Minister Sherlock Opens NDLR Annual Showcase of Irish Digital Teaching and Learning Resources
Posted on: 15 May 2012
The National Digital Learning Resources (NDLR) service, coordinated through the Centre of Academic Practice & eLearning at Trinity College Dublin, recently hosted a showcase of open and free digital learning resources created across all subject disciplines in the Irish HE sector.
The NDLR Fest 2012 was attended by over 250 higher education academics with a significant number virtually attending through the live iphone and web streaming of the event. The NDLR is a HEA funded national service, involving all HEA funded Irish higher education Institutions, which fosters the use and development of open digital learning resources amongst the academic community in Ireland. The NDLR repository currently hosts over 26,000 open education resources and supports the development of new resources through an annual funding initiative.
Muiris O’Connor (HEA), Prof. Eamonn McQuade (NDLR), Sean Sherlock TD, Prof. Martin Curley, Vice President fo Intel Corporation, Pat O’Connor, HEA)) and then front: l – r: (Aisling Dundon (UL), Catherine Bruen (TCD))
The Minister for Research and Innovation, Seán Sherlock, TD, who launched the NDLR Fest 2012: Annual Showcase of Digital Learning Resources commented: “Ireland is on the threshold of a digital age. With a growing international Open Education policy agenda the government needs to strongly embrace this arena. Open access and the sharing of learning techniques must become the norm within our education system. Open digital learning facilitates better outcomes for educationalists, and students. We must strive to break down barriers and to think beyond the academic educational silos that can sometimes hamper learning.”
The Minister emphasised that the National Strategy for Higher Education advocates innovation and collaboration in all areas of higher education activity. He noted that there is a huge untapped potential in terms of the use of technology to transform the way academics share and transmit knowledge among themselves and to their students. He added that: “If we are to tap into this potential, it will require the gatekeepers and facilitators of knowledge in the academic world to embrace the concepts and practices embodied by the Open Education Resources movement.”

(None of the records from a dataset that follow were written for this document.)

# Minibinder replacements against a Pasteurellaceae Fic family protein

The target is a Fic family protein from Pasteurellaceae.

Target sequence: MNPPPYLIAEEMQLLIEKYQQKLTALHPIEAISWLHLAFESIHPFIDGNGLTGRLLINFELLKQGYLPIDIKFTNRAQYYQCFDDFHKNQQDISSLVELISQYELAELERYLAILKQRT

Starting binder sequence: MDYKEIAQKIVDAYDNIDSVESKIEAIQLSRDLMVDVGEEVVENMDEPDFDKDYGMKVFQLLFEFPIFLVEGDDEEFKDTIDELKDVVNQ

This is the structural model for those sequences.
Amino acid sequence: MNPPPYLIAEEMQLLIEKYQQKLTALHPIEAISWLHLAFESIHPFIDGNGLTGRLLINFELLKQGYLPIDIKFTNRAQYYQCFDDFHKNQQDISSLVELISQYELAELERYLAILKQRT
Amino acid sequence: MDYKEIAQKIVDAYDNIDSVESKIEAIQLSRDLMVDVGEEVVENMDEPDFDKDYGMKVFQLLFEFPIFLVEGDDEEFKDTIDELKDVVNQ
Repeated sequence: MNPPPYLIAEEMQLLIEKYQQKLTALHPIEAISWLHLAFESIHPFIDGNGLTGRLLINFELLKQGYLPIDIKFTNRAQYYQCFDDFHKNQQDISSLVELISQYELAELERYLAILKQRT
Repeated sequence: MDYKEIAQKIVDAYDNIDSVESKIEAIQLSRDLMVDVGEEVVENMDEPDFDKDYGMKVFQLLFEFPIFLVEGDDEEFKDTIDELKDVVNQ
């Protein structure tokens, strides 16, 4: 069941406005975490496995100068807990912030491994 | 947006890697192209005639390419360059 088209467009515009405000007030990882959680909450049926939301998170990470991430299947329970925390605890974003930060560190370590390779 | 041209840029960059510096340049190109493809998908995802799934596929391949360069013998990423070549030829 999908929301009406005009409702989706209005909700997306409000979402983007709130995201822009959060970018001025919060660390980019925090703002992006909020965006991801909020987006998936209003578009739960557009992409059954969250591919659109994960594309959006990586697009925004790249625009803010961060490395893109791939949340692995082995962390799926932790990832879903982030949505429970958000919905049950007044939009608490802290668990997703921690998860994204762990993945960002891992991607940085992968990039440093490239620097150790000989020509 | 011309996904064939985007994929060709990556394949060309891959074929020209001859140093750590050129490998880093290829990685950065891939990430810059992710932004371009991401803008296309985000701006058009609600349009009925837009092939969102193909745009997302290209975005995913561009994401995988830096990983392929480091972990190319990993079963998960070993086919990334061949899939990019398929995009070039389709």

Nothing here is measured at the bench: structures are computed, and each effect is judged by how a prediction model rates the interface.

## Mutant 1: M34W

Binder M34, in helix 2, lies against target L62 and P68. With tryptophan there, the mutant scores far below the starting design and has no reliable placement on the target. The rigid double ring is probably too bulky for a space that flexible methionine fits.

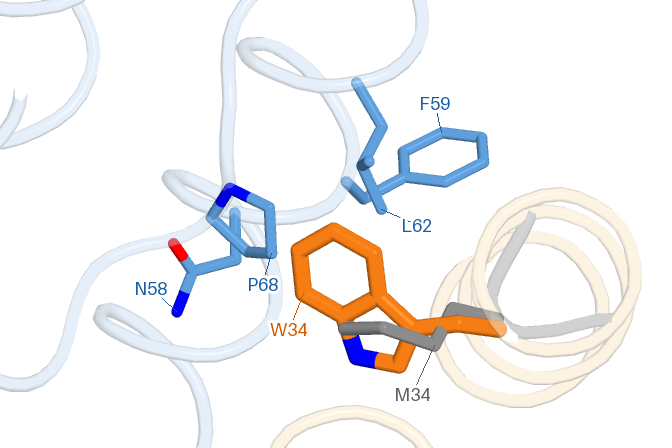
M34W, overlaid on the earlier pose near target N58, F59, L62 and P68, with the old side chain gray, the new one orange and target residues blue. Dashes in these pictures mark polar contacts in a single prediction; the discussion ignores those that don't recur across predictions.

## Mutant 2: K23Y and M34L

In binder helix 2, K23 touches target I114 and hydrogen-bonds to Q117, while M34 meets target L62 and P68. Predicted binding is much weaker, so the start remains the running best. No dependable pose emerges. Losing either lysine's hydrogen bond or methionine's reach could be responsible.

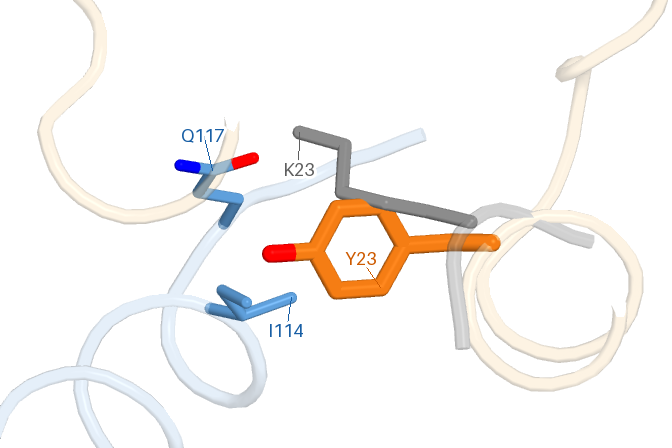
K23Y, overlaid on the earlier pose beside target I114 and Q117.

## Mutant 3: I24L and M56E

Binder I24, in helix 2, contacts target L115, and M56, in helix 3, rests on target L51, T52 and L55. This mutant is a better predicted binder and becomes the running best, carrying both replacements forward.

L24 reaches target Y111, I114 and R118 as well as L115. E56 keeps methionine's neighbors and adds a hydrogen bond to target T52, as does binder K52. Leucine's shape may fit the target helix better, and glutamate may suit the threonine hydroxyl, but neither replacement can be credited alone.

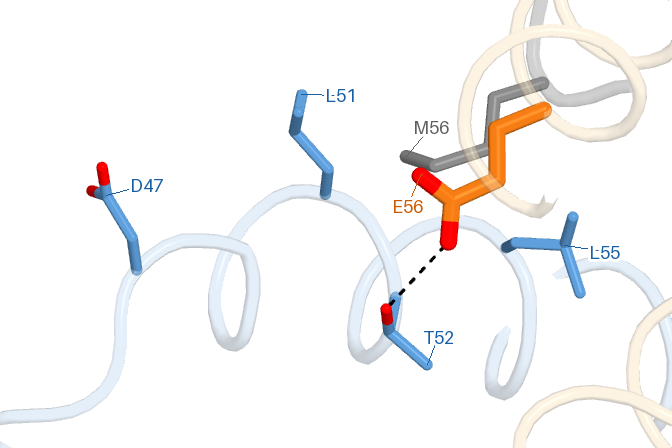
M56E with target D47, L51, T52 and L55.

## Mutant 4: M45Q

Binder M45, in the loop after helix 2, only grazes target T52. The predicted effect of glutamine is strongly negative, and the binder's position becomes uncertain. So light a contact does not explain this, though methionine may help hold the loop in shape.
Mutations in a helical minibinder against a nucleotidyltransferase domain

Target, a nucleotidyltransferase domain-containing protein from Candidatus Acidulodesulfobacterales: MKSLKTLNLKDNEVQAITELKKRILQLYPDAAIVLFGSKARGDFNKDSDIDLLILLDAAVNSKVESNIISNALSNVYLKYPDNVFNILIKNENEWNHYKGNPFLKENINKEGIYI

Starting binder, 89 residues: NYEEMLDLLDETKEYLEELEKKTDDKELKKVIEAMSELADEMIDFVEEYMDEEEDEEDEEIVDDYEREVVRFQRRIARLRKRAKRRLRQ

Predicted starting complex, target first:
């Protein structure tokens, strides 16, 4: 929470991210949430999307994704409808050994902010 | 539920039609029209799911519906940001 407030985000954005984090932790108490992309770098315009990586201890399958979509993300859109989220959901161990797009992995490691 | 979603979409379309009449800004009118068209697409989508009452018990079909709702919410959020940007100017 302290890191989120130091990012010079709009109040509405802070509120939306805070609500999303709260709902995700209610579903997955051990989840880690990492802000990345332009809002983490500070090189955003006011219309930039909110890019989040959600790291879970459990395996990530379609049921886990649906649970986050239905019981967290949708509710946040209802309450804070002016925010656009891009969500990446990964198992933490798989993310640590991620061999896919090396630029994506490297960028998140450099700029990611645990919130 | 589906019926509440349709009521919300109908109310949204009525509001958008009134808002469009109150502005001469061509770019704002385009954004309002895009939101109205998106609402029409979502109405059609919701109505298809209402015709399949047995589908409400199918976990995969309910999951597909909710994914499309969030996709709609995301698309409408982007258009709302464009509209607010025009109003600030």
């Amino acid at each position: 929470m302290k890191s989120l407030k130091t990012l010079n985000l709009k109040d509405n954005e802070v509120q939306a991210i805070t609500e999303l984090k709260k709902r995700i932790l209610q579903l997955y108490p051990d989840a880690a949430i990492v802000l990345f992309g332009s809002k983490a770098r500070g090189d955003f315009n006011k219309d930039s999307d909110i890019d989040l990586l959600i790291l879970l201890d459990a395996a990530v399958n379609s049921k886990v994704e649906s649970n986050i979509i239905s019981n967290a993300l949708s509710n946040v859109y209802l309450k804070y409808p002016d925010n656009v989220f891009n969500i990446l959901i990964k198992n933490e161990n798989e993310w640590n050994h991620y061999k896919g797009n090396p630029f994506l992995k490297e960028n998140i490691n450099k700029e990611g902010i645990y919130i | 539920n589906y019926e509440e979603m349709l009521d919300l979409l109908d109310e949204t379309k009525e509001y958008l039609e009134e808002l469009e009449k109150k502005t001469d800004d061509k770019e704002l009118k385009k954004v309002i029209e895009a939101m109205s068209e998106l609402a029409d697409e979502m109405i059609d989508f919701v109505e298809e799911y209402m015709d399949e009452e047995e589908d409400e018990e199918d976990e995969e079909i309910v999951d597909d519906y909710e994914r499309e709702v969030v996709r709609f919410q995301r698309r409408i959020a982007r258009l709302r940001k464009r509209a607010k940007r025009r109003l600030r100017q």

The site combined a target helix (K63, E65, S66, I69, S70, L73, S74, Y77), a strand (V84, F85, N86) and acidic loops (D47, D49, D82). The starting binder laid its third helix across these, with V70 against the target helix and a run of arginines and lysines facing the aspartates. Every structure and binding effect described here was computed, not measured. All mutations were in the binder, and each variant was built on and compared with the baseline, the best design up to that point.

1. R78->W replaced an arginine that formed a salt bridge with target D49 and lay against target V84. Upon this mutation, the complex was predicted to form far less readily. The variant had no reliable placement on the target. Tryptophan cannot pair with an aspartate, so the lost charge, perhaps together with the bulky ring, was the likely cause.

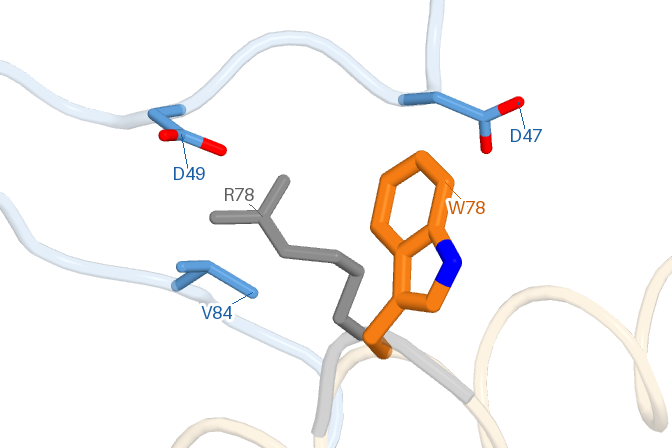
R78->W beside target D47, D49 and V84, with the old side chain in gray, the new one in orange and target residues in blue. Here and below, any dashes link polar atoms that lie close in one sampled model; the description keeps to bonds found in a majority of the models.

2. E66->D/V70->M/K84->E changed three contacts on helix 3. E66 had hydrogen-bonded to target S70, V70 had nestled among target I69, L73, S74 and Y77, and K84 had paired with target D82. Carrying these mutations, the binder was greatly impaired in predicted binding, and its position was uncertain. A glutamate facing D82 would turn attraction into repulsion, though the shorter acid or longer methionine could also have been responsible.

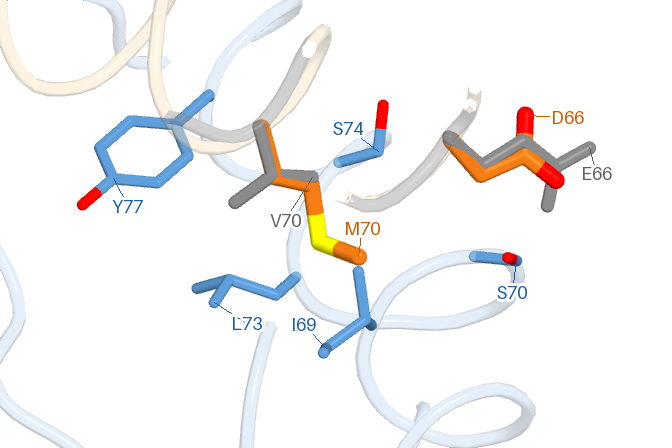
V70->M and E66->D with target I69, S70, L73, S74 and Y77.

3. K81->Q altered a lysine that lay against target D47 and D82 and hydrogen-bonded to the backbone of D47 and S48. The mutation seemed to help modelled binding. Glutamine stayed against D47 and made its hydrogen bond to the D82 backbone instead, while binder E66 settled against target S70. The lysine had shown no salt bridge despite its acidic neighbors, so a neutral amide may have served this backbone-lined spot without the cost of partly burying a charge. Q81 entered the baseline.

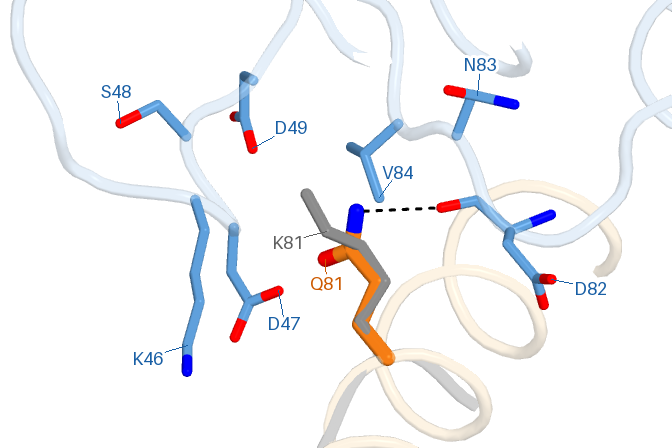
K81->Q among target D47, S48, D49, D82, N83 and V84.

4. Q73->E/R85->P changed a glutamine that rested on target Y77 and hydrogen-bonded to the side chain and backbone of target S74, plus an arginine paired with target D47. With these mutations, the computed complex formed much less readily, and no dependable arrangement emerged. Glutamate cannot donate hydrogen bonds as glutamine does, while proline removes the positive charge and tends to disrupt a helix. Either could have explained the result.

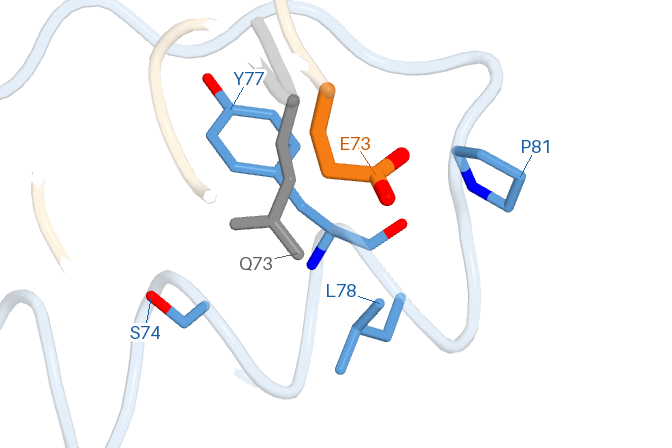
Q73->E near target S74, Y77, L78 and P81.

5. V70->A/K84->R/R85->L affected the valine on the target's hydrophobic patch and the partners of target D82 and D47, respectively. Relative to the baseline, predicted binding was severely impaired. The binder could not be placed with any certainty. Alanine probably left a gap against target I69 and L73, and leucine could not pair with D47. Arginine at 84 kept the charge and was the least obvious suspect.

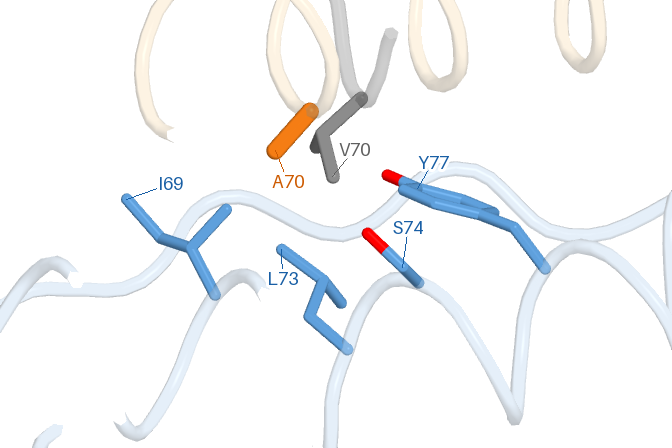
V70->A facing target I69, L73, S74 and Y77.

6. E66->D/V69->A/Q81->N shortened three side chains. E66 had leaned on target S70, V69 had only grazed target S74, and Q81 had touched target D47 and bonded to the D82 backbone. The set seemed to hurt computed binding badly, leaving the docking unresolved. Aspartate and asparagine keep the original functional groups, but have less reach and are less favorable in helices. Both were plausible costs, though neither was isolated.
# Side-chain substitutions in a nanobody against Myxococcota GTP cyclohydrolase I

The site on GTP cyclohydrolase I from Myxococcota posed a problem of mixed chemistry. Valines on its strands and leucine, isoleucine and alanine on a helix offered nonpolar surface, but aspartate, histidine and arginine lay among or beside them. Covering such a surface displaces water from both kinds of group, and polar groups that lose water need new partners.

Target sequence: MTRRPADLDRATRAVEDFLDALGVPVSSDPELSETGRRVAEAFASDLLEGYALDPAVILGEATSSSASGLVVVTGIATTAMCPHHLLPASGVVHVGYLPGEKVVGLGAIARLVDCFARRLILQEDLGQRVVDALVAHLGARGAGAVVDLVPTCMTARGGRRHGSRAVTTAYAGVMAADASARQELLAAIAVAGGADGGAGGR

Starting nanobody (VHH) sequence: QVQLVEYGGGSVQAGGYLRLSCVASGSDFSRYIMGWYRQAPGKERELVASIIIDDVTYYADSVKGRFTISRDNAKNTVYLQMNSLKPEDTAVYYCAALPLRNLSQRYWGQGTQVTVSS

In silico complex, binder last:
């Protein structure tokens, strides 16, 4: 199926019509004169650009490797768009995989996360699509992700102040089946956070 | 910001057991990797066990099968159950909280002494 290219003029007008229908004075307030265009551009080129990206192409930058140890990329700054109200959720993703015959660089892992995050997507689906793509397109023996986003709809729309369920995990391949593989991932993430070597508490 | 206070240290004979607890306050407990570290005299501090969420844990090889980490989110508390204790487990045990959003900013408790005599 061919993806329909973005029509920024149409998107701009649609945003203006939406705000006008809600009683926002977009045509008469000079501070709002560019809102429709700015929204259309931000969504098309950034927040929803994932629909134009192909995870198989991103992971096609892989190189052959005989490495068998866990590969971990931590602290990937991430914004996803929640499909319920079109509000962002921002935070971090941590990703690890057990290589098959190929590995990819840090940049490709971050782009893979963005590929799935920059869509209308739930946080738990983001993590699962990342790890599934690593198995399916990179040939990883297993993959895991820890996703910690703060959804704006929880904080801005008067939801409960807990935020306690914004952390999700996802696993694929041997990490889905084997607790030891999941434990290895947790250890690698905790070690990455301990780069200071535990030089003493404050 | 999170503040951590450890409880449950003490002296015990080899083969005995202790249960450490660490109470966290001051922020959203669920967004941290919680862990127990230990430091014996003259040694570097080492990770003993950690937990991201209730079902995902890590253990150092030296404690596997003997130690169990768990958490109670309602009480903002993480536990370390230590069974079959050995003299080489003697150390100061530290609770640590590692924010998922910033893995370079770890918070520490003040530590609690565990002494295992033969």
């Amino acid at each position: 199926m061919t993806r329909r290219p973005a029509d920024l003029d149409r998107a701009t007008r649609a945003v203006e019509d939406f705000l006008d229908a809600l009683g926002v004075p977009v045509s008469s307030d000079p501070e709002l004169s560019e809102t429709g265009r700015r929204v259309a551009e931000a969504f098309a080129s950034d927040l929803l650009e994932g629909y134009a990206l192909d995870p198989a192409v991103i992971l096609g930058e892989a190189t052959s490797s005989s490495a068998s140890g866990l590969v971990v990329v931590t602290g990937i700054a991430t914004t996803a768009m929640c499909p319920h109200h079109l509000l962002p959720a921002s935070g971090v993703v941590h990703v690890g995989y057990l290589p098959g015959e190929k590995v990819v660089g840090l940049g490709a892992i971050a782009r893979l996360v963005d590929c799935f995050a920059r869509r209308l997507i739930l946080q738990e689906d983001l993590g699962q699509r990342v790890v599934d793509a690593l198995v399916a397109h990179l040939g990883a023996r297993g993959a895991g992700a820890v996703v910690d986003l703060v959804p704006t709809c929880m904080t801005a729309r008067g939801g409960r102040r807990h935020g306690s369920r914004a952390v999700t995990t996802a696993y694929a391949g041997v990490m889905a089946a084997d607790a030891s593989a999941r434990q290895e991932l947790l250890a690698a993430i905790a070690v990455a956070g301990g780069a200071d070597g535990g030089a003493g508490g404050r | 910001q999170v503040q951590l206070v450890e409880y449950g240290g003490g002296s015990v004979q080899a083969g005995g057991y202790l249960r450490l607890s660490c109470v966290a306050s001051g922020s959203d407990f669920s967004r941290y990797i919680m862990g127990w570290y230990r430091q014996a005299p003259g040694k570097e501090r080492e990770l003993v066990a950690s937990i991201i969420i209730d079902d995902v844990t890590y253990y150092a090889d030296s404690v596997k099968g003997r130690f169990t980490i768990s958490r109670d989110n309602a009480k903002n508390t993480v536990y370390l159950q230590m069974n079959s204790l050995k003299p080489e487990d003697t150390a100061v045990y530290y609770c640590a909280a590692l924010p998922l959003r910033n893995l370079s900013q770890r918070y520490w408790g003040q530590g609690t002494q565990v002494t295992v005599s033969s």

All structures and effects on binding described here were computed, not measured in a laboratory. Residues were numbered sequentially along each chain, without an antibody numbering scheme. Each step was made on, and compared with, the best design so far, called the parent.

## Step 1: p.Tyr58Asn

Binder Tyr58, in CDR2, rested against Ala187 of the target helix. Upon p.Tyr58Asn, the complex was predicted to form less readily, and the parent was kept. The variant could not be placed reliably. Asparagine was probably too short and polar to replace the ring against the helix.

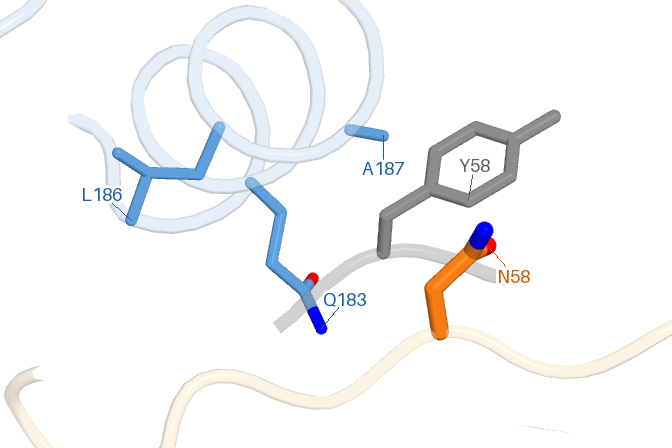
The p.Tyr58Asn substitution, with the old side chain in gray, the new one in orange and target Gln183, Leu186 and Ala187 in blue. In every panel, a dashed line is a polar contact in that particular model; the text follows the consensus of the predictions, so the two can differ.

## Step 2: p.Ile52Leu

The Open Digital agenda encompassing issues such as Open Access, Digital Innovation and Technologies, Open Source and Future Digital Directions. It has a growing impact on a wide range of issues in research and higher education. Open Education Resources have great transformative potential in Higher Education and the NDLR is playing a role in promoting awareness and providing support amongst the higher education community in Ireland.